On August 4, 1964 (my 16th birthday) President Lyndon B. Johnson took to the airwaves with a speech in response to the Gulf of Tonkin incident in Viet Nam.  I watched that speech on my brother's television while I was living with him and his family in Brooklyn.  There was an ever increasing fear in the pit of my stomach and a growing dread of things to come.  In my mind this was the beginning of the U. S. war against the north Vietnamese.  I can still close my eyes and see LBJ on the tube.  If only we could have known how bad it would become before it was finally abandoned.

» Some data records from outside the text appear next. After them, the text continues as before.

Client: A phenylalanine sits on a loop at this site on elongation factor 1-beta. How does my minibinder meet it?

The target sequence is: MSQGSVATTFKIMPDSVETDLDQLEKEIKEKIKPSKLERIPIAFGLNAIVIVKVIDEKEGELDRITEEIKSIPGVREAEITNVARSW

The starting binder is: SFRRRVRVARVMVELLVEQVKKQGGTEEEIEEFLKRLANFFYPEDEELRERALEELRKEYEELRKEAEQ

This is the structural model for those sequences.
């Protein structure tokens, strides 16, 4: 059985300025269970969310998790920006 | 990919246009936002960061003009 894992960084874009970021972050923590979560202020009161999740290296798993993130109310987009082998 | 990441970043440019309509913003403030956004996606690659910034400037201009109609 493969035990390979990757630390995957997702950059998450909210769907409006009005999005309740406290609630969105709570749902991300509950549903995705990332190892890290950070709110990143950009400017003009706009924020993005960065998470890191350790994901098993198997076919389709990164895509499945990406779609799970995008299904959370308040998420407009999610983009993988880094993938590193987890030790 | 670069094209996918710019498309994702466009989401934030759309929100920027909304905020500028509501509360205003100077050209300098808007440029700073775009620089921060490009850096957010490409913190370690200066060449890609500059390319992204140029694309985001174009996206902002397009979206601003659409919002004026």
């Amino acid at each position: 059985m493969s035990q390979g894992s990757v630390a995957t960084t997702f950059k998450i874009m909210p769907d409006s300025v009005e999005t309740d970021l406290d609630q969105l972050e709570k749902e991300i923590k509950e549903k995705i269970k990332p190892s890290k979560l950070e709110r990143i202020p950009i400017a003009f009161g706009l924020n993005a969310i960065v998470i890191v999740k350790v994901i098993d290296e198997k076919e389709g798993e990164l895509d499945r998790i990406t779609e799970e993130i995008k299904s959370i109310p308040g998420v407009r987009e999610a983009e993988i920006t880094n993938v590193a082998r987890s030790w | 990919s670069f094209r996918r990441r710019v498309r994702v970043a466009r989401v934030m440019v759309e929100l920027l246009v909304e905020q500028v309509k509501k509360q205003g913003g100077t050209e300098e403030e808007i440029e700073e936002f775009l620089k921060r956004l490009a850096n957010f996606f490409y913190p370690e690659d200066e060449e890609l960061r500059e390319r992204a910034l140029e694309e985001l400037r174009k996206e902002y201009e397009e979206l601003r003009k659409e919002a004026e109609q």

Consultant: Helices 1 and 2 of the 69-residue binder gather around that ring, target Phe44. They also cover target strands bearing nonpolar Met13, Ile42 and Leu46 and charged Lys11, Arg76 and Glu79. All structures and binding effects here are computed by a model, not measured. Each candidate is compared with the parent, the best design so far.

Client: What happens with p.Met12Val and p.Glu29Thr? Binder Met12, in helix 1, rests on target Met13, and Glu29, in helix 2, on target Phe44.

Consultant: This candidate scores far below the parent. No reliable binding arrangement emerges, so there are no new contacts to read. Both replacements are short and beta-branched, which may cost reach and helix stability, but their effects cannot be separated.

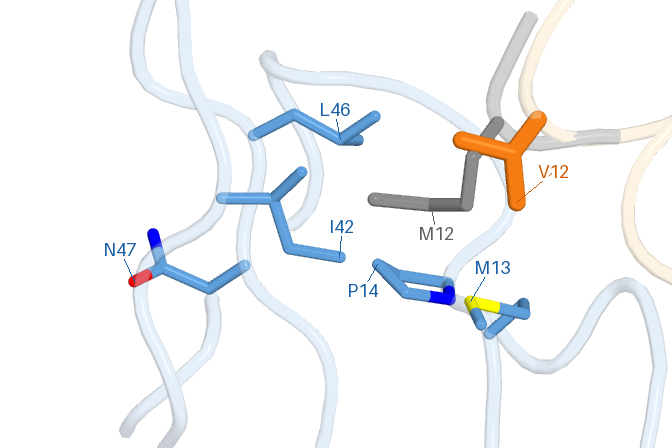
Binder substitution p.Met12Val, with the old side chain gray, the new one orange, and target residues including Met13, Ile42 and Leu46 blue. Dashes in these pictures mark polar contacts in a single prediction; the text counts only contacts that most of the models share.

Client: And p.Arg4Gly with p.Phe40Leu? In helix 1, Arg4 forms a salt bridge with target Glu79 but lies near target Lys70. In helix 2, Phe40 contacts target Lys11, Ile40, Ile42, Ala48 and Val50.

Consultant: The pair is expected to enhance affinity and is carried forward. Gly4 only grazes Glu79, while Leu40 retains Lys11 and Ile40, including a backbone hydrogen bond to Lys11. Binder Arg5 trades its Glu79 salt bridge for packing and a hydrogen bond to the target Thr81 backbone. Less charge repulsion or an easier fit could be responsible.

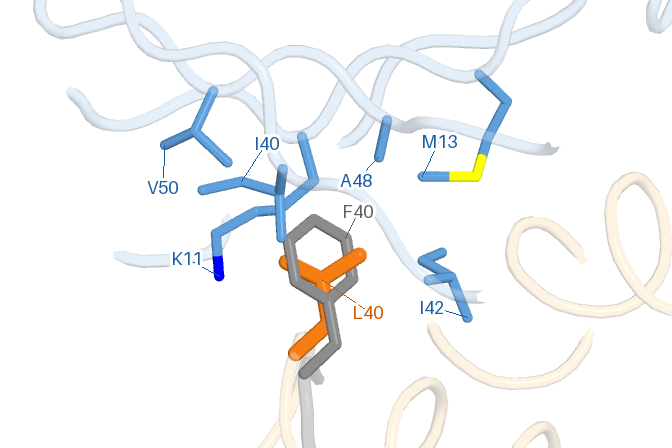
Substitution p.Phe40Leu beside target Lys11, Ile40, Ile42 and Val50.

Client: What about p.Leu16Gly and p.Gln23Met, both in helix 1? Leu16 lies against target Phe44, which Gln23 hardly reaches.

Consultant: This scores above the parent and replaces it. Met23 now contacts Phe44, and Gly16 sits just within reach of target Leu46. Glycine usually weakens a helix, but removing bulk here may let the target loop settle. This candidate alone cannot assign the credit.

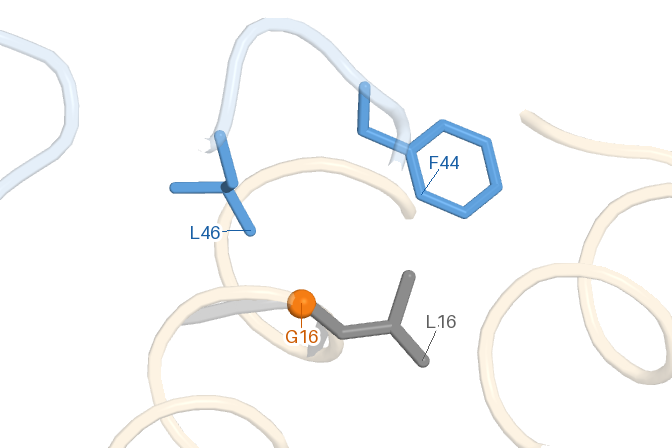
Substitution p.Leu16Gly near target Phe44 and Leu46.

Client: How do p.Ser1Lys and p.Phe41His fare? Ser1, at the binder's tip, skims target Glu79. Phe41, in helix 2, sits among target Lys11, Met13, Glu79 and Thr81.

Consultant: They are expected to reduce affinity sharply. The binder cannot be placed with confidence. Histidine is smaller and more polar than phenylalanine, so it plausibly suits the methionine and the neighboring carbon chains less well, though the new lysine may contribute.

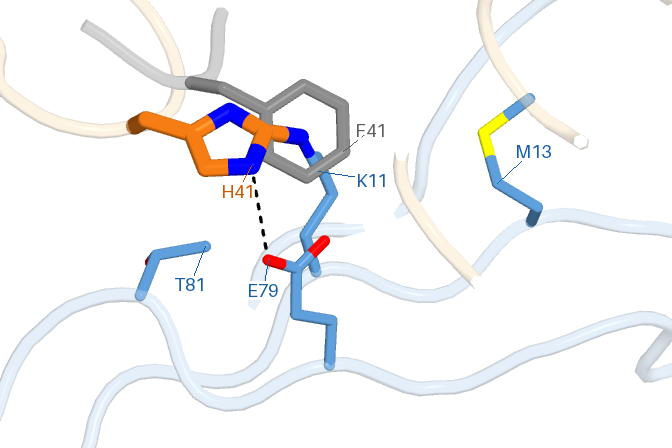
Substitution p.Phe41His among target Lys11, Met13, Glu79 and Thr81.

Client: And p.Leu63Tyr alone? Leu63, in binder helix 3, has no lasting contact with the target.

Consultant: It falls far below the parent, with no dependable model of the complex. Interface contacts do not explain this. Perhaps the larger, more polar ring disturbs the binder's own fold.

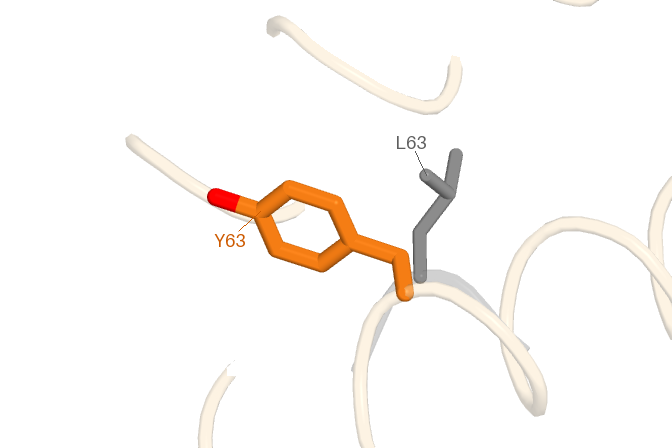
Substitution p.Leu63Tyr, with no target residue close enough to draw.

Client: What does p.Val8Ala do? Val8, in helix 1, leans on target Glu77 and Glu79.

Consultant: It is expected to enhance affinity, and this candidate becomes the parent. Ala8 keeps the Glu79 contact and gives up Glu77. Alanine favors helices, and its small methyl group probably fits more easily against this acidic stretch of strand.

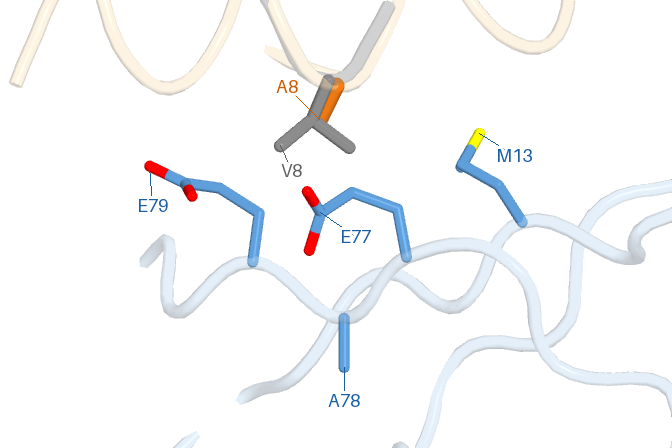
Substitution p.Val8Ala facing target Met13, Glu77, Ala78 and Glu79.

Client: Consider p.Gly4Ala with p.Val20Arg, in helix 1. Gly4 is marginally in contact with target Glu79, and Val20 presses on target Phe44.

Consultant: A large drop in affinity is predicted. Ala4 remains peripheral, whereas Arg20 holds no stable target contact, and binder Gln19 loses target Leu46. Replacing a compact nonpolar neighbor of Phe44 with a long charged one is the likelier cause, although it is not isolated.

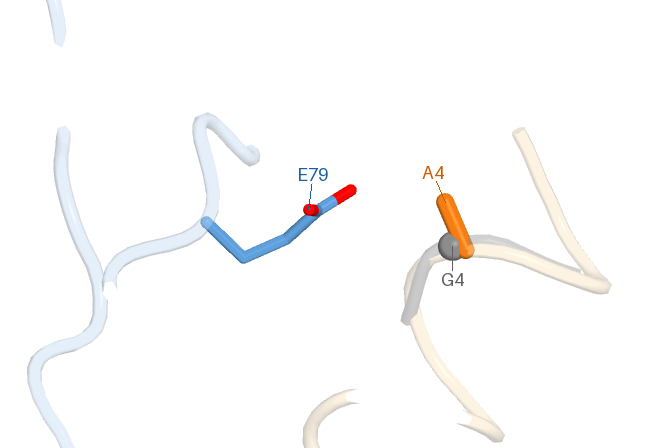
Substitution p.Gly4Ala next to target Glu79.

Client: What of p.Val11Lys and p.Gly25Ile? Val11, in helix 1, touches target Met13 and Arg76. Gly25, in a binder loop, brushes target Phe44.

Around 6:30 PM on the evening of August 16, 1977 I was working late at my job at the Daneker Clock Company in Fallston, Maryland.  The only other person there was the president, Frank Simms. It was not unusual for us to work late; the company was in Chapter 11 bankrupcty and we were working desperately to save it.   Frank walked out of his office and said "I just heard on the radio Elvis Presley is dead."  Now, I have no idea why that moment remains anchored in my memory banks.  I liked Elvis, but I wasn't one of the screaming fans.  I've never been a screaming fan about any entertainer.  I saw Elvis when he appeared on the Ed Sullivan show.  I had even gone to see him in concert when I lived in Atlanta.  But he really didn't have any special place in my heart, so I have no idea why the news of his death effected me so strongly.  But I can replay the entire scenario in my mind just as if it happened yesterday.   I do not remember where I was or what I was doing when John Lennon was killed, yet I was more a fan of his than I was of Elvis.


Another thing I remember being imprinted on my brain cells for all eternity is the space shuttle Challenger explosion on January 28, 1986.  I had gone to have lunch with Bud at his place of employment.  I walked into his office and sat down, but there was no one else there.  The radio was on and I was just waiting for Bud to break for lunch and come back to his office when the announcement was made that the shuttle had exploded.  Bud came into his office shortly thereafter, but I was so stunned and horrified, I was not able to tell him what had occurred.  Of course, it took only a few seconds of listening before he too knew of the tragedy.  There have been more disasters since, but it seems the first one is always the one that sticks with you.


And finally (please God), where were you when the first airplane hit the North Tower of the World Trade Center on September 11, 2001, just before 9:00 AM?  I believe for a brief second time stood still, the earth shifted on its axis, and our world will never be the same.